• Assignment
With pictures left out, only the lines from the one containing "Q: What do Y104A" through the end of the records should be reproduced exactly, please.

[Material shown Boundary: Start]

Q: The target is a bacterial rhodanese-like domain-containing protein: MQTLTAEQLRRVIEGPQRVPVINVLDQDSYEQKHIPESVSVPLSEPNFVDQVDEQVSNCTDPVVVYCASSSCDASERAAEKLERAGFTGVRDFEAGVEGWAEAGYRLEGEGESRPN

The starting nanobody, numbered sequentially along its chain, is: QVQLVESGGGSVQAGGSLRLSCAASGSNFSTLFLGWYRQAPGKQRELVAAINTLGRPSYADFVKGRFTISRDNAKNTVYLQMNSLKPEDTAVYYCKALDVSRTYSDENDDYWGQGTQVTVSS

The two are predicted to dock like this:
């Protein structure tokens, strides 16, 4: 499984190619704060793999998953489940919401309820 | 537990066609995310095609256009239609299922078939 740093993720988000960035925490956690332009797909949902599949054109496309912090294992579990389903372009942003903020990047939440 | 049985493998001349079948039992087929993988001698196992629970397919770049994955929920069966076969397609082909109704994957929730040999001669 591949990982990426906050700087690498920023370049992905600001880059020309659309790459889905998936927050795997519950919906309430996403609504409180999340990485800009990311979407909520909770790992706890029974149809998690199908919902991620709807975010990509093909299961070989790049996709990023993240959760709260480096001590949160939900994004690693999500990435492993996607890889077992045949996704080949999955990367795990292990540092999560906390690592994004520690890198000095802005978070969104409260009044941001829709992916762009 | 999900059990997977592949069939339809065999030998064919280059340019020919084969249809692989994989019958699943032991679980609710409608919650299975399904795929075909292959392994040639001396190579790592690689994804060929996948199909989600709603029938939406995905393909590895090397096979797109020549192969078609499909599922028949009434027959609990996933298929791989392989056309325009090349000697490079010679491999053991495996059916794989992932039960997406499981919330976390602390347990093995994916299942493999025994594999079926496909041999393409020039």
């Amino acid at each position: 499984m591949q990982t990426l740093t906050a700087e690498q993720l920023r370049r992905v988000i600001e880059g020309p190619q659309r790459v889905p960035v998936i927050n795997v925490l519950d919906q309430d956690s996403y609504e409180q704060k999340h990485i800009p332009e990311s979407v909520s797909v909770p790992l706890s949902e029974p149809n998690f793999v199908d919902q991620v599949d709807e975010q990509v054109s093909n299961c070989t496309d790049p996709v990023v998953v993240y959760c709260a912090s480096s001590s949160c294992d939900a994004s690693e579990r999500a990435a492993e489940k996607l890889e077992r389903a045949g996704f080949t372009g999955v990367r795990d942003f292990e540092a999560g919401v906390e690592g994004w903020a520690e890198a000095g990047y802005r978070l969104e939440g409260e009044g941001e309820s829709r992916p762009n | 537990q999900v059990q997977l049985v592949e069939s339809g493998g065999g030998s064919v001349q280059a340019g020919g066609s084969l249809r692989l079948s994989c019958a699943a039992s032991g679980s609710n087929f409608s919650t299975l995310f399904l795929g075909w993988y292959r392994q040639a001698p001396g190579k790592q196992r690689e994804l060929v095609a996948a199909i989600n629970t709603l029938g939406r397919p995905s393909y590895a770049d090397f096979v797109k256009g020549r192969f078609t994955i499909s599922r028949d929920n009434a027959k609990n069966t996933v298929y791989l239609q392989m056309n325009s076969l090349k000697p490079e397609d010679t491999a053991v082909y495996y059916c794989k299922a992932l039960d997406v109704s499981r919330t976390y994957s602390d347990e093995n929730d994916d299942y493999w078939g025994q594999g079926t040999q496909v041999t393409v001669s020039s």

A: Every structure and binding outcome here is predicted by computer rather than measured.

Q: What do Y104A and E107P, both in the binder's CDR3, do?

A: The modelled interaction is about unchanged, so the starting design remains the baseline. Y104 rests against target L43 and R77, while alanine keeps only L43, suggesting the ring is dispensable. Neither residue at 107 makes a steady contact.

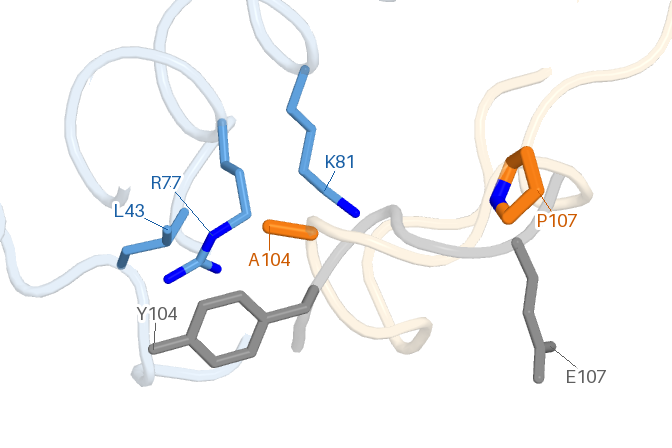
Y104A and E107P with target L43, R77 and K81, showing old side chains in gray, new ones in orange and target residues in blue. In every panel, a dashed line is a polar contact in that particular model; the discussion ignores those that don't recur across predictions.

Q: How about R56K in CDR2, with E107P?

[Material shown Boundary: End]

• Your solution
Q: What do Y104A and E107P, both in the binder's CDR3, do?

A: The modelled interaction is about unchanged, so the starting design remains the baseline. Y104 rests against target L43 and R77, while alanine keeps only L43, suggesting the ring is dispensable. Neither residue at 107 makes a steady contact.

Y104A and E107P with target L43, R77 and K81, showing old side chains in gray, new ones in orange and target residues in blue. In every panel, a dashed line is a polar contact in that particular model; the discussion ignores those that don't recur across predictions.

Q: How about R56K in CDR2, with E107P?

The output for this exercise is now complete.